Elige el viejo que quieres ser de mayor
porque esa será tu única elección
«Shiseido», Los Punsetes
A
punto de cumplir cincuenta años me he preguntado varias veces: ¿existe algo así
como una crisis de la mediana edad? Capaz que sí. A todos nos preocupa llegar a
viejos, aunque queramos ocultarlo. John Waters, el cineasta norteamericano de
culto nacido en Baltimore hace setenta y cinco años, escribe en su reciente Consejos de un sabelotodo: «Lo más
difícil para las personas rebeldes es envejecer con elegancia» y agrega «Tienen
dos opciones: la obesidad o la delgadez cadavérica». Estoy de acuerdo con
él.
Leer
el nuevo libro de John Waters me ha interpelado a su vez acerca de qué tipo de
vejez me gustaría tener a mí.
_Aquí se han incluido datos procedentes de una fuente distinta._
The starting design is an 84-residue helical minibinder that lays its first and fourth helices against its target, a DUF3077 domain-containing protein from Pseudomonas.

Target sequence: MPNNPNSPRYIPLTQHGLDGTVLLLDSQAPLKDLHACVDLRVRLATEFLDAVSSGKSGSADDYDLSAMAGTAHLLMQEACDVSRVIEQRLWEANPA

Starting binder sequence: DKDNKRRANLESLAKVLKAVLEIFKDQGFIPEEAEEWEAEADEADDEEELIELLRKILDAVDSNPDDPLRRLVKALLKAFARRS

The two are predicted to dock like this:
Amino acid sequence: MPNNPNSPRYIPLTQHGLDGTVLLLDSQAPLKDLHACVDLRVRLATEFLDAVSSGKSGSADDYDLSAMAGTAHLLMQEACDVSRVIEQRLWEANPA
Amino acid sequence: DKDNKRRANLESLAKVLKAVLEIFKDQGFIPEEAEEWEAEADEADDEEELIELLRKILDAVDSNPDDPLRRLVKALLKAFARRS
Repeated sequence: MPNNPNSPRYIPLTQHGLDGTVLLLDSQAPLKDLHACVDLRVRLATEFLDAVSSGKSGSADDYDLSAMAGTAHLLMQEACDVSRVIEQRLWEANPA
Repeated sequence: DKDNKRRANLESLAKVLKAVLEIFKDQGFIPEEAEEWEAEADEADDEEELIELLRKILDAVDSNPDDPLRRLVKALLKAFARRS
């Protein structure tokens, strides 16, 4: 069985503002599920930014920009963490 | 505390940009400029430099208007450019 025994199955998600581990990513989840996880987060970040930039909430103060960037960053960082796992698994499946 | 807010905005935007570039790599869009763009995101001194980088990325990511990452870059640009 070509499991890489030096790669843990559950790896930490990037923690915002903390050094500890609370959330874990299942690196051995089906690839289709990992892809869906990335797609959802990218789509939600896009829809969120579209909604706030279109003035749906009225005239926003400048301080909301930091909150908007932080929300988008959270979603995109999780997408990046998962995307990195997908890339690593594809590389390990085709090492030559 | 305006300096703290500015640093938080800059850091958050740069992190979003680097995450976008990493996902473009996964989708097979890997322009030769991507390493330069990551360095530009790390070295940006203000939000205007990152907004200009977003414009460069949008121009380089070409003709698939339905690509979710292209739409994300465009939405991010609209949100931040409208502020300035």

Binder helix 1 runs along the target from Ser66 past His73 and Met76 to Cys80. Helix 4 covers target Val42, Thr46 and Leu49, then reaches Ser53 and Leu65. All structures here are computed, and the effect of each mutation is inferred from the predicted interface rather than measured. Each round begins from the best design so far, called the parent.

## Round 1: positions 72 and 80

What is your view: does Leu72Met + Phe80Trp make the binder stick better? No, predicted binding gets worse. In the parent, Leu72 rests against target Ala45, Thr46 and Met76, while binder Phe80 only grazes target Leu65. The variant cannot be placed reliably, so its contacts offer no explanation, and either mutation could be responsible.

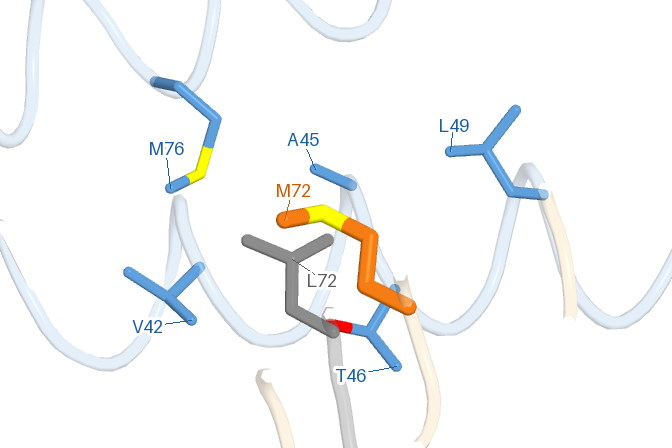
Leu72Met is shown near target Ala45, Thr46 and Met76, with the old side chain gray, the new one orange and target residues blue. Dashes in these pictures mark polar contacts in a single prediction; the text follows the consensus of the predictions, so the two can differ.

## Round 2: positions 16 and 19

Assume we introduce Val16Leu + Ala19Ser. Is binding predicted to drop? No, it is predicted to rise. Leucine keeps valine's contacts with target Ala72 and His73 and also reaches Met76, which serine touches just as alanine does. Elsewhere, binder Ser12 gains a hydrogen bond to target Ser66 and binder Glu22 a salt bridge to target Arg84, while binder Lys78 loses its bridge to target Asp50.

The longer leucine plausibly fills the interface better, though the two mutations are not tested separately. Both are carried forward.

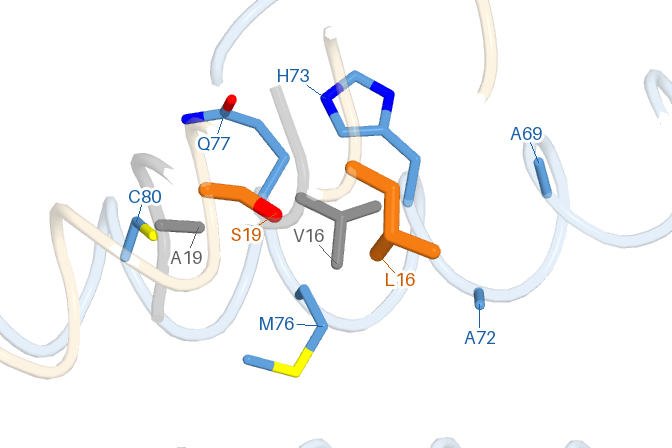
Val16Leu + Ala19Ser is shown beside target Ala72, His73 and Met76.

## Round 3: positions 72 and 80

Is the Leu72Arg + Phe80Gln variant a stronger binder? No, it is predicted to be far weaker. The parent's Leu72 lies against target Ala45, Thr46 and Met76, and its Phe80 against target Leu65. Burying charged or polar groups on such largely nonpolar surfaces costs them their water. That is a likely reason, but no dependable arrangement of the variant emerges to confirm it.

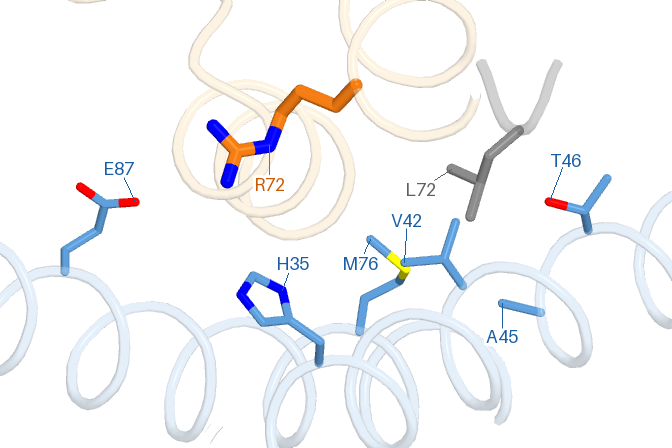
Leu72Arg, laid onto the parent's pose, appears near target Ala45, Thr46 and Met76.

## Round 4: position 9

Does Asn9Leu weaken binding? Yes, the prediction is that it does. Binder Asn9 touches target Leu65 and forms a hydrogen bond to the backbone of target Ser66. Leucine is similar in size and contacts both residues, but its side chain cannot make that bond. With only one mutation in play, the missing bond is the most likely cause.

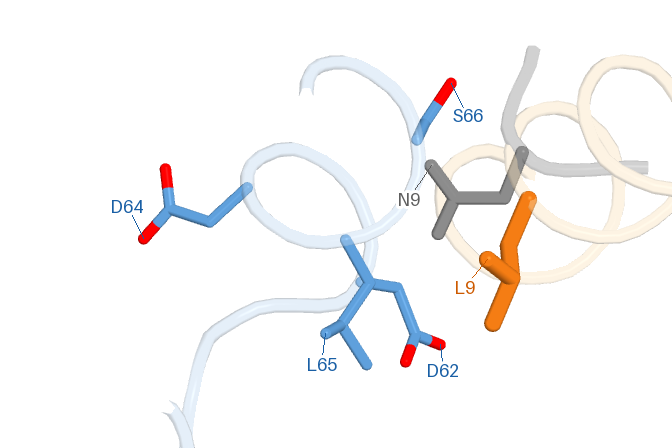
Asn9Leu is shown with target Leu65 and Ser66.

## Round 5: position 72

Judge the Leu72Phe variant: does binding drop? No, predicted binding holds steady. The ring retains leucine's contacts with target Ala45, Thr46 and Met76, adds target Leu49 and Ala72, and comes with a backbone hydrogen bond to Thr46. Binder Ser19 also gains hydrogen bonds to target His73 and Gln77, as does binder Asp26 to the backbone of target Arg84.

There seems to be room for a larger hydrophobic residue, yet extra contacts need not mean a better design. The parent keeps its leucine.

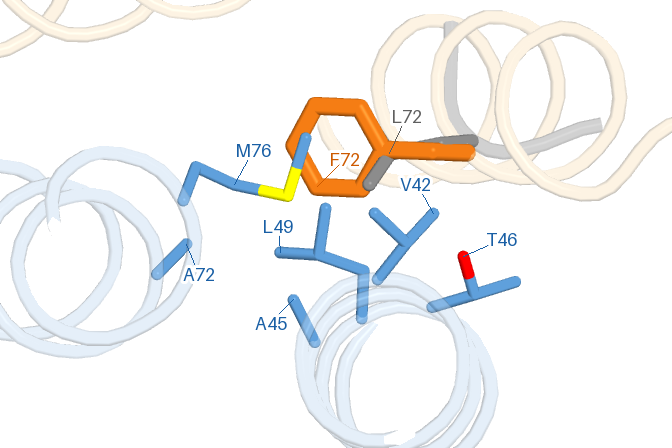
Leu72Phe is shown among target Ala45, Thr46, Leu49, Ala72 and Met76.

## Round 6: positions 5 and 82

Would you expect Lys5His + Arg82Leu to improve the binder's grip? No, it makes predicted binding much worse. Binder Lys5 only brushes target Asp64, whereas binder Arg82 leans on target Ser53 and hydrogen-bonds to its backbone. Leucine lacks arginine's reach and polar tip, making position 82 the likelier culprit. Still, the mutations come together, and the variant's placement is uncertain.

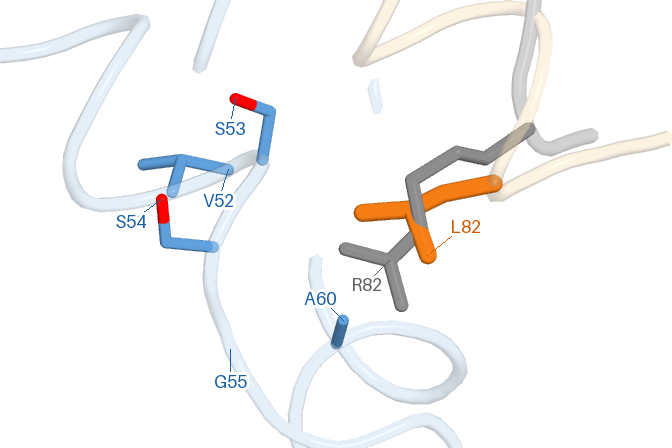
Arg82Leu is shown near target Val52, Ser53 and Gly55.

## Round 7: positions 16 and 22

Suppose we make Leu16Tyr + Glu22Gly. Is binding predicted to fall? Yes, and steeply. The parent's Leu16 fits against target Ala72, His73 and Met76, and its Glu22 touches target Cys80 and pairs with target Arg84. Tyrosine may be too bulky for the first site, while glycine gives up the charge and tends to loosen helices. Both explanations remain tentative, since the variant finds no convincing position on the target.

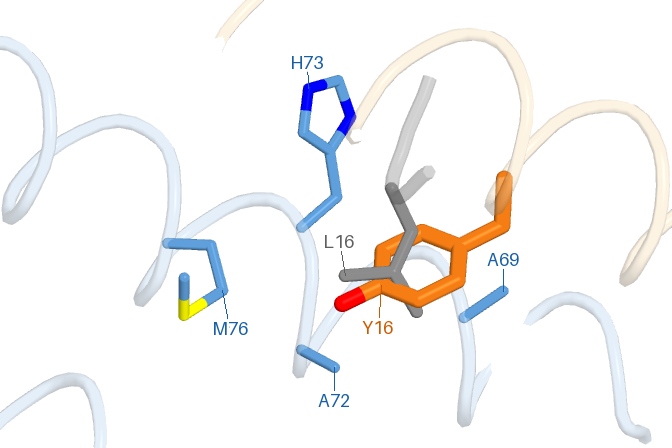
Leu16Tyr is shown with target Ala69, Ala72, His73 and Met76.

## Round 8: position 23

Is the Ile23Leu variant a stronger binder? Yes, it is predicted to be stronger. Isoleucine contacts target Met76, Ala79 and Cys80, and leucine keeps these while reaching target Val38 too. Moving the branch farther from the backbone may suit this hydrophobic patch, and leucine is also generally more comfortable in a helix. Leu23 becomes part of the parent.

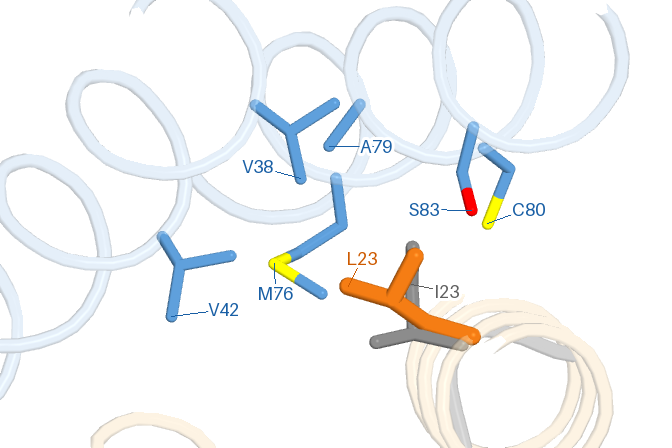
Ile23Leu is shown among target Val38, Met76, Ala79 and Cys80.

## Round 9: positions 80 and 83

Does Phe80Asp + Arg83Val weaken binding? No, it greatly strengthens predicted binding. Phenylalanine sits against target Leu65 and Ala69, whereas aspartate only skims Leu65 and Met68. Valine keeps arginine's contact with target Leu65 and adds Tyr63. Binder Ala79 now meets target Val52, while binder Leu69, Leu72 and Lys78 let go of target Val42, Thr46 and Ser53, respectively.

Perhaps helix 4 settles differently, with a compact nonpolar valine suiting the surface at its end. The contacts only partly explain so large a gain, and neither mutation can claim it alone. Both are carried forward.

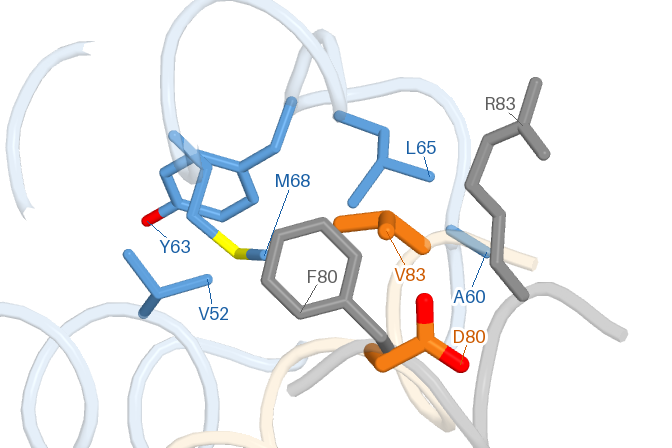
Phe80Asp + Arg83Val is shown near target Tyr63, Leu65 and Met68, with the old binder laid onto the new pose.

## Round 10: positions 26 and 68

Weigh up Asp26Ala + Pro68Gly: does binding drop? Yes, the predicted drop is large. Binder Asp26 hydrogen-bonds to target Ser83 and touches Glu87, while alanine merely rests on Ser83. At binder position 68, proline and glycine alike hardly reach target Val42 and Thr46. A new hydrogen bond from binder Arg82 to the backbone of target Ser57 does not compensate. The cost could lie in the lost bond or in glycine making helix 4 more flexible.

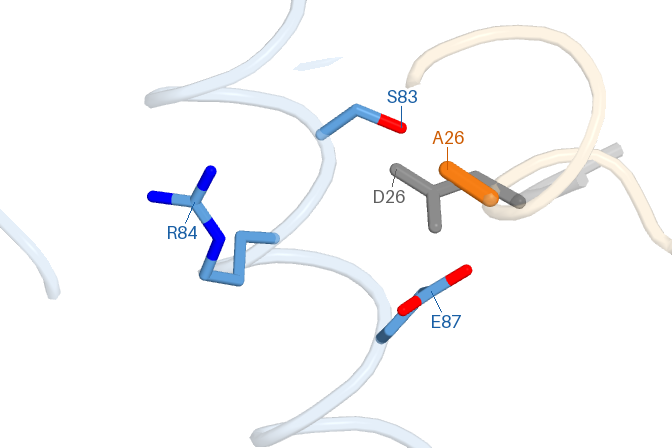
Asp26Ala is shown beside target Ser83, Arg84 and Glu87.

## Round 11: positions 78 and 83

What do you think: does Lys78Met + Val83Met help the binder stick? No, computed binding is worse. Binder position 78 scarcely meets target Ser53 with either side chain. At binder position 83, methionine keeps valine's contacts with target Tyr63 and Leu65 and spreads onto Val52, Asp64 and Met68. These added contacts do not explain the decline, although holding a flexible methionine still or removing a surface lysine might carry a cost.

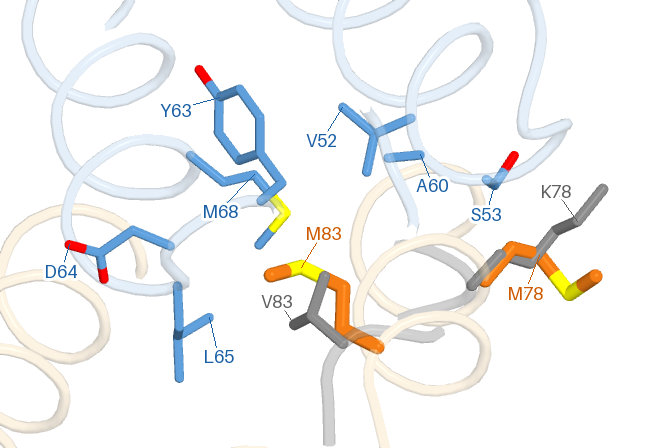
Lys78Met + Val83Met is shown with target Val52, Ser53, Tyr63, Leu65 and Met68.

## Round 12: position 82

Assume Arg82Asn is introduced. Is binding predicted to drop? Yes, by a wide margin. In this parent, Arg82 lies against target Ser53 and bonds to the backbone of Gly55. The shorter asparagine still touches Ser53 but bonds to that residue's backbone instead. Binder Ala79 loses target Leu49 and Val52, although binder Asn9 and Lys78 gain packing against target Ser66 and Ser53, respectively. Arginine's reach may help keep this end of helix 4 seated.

Mi consejo favorito del instructivo manual y
testamento de vida escrito por Waters es la parte en la que recomienda el uso
de poleras o ropa que cubra el cuello porque «después de los cincuenta una
remera te hará parecer una persona veinte años mayor». Y esto me lleva a mi
primer modelo de conducta para la edad madura: el atemporal Warhol. Él siempre
siguió el consejo de John: a cierta edad se dio cuenta de que tenía que empezar
a usar poleras y nunca paró.
John
Waters dedica en su libro un capítulo entero a la figura principal del Pop Art.
«El arte de Andy fue completamente polémico y radical y ha envejecido mejor de
lo que él hubiera imaginado [...] créanme que nadie logrará tener una fama tan
original o complicada o duradera en nuestra era». Waters se interroga acerca de
por qué exseguidores, compañeros y socios hoy lo demonizan, ensucian su nombre
con chismes bajos sobre su sexualidad o sobre la autenticidad de su trabajo y
se vuelven más duros con él ahora que está muerto y ya no puede defenderse. Waters
detesta a estos revisionistas que «niegan el poder de Andy para obtener
atención y que tan solo su nombre los ungía con clase y atractivo sexual y una
reputación callejera revolucionaria de bohemia gay y hétero de la cual todavía sacan provecho décadas más tarde
y que aún es imitada por punks, gente de la alta sociedad, raperos e incluso
hackers que se oculta en la oscuridad». Y agrega: «Andy fue alguien antes de
que ustedes siquiera tuviesen alguna idea original, entonces no intenten
modificar la historia, ingratos warholianos que no eran nada antes de que Andy
supiera quiénes eran.»
John
Waters aconseja que elevemos nuestras plegarias hacia Andy en caso de ser
artistas desesperados. «Andy Warhol debería ser su Dios personal, en especial
si son jóvenes y aún no se han dado cuenta de que necesitan algún tipo de
“poder superior” al que rezarle en la vida cuando el sentido común los haya
forzado a rechazar cualquier entrenamiento espiritual recibido en la infancia» escribe, aunque él reconoce que sus
salvadores personales son Jean Genet y Pier Paolo Pasolini.
Aún a
una edad madura Andy Warhol era un artista reconocido, iba a fiestas, se codeaba con
gente bella, rica, pero también con gente talentosa del under, tenía una revista, apoyaba a bandas, filmaba películas, era
vanguardista, en fin, era popular y todos querían ser sus amigos, era el
epicentro de toda una movida contracultural. He leído muchos libros sobre Warhol,
lo admiro pila. Pongo en práctica a diario su filosofía que se podría resumir
en la frase: «Si tenés un problema sacale una foto. Vas a tener una foto de un
problema, algo diferente a solo tener un problema». Ahora, ¿sabemos hasta qué
edad vivió? Busco en internet: ¡hasta los 58 años! Vivió solamente nueve años
más que yo. Mmmm…
Según
John Waters es imposible no volvernos una versión desquiciada de nuestras
madres y nuestros padres a medida que envejecemos. En este sentido, si me dan a
elegir, yo… ¡preferiría parecerme a mi abuela Soledad! Ella era una inmigrante
gallega. Llegó a Uruguay bien joven y trabajó en mil cosas para sobrevivir:
empleada en un hotel, niñera, cocinera. Luego conoció a mi abuelo que también
era español, se casaron y juntos abrieron un bar-almacén con lo que habían
ahorrado. Laburaban todo el día y, mientras, criaban a su hijo que es mi padre.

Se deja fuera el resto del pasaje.